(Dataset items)

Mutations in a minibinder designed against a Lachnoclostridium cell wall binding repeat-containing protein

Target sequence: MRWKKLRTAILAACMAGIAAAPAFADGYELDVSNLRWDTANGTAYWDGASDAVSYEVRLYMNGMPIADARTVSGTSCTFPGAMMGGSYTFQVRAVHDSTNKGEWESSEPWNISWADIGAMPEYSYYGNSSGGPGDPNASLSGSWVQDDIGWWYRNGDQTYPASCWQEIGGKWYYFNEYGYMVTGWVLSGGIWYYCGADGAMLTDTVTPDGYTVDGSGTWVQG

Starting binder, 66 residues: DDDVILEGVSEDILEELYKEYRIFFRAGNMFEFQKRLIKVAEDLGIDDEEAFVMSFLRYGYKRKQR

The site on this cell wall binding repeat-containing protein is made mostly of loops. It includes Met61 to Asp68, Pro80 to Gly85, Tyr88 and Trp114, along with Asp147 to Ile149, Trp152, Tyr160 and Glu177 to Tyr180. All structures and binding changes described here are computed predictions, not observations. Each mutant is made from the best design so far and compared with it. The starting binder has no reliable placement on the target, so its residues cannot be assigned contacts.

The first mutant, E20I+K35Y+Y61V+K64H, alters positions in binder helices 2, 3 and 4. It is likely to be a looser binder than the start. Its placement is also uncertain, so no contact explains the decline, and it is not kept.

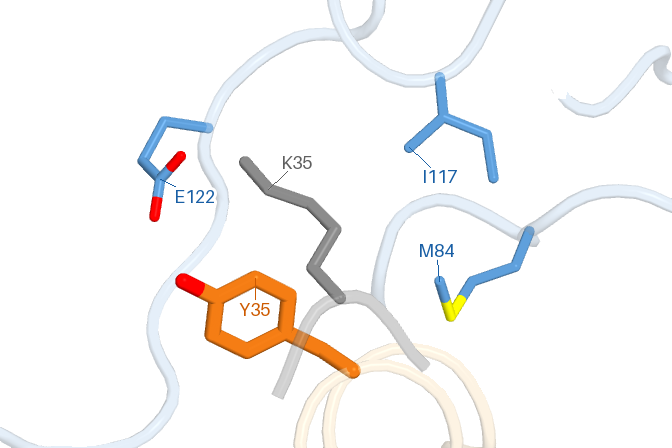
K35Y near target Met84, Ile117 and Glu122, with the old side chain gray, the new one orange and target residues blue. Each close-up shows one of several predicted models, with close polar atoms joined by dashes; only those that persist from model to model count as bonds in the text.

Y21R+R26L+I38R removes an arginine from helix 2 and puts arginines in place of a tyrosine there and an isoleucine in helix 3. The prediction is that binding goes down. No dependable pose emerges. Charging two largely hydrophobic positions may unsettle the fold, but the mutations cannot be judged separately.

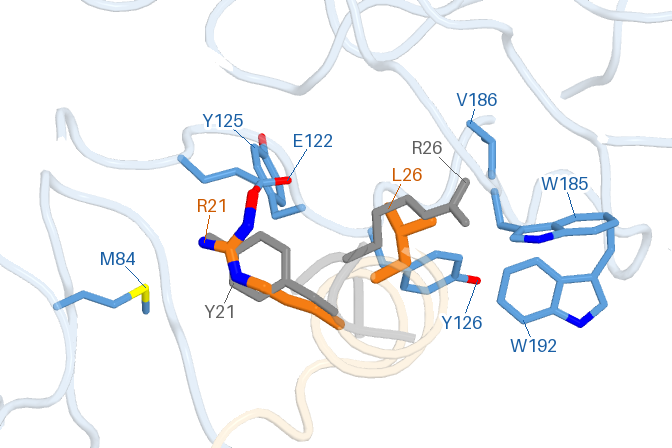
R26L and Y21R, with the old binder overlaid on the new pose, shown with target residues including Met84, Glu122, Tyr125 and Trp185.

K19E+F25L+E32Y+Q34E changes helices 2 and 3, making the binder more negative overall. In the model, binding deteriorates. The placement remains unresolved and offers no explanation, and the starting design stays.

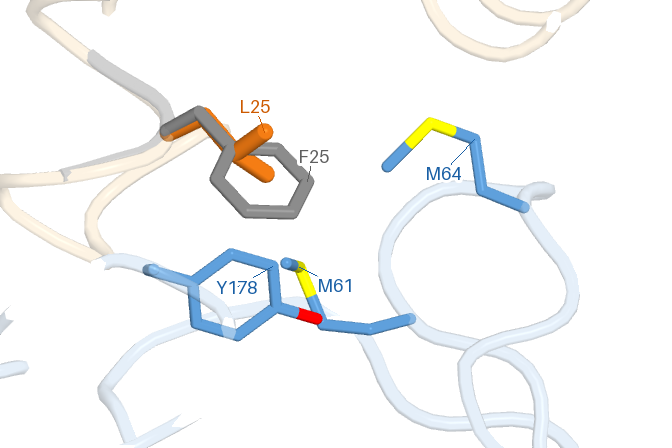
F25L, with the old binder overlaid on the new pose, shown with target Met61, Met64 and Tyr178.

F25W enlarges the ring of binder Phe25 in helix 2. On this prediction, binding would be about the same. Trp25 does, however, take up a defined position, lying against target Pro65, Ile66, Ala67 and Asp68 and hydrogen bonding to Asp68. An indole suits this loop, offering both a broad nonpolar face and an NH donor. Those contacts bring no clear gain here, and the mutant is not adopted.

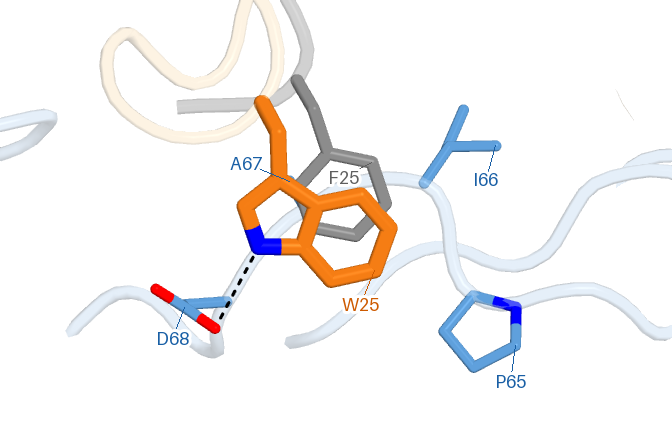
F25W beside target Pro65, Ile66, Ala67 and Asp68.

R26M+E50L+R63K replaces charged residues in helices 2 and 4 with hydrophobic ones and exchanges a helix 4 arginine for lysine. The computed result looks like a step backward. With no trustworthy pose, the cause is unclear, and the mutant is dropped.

> [WHAT THE TASK ASKS] Write out the line that contains "R26L and Y21R, with" and every line after it to the end of the data, exactly as they stand. Omit the pictures.

> [THE ANSWER]
R26L and Y21R, with the old binder overlaid on the new pose, shown with target residues including Met84, Glu122, Tyr125 and Trp185.

K19E+F25L+E32Y+Q34E changes helices 2 and 3, making the binder more negative overall. In the model, binding deteriorates. The placement remains unresolved and offers no explanation, and the starting design stays.

F25L, with the old binder overlaid on the new pose, shown with target Met61, Met64 and Tyr178.

F25W enlarges the ring of binder Phe25 in helix 2. On this prediction, binding would be about the same. Trp25 does, however, take up a defined position, lying against target Pro65, Ile66, Ala67 and Asp68 and hydrogen bonding to Asp68. An indole suits this loop, offering both a broad nonpolar face and an NH donor. Those contacts bring no clear gain here, and the mutant is not adopted.

F25W beside target Pro65, Ile66, Ala67 and Asp68.

R26M+E50L+R63K replaces charged residues in helices 2 and 4 with hydrophobic ones and exchanges a helix 4 arginine for lysine. The computed result looks like a step backward. With no trustworthy pose, the cause is unclear, and the mutant is dropped.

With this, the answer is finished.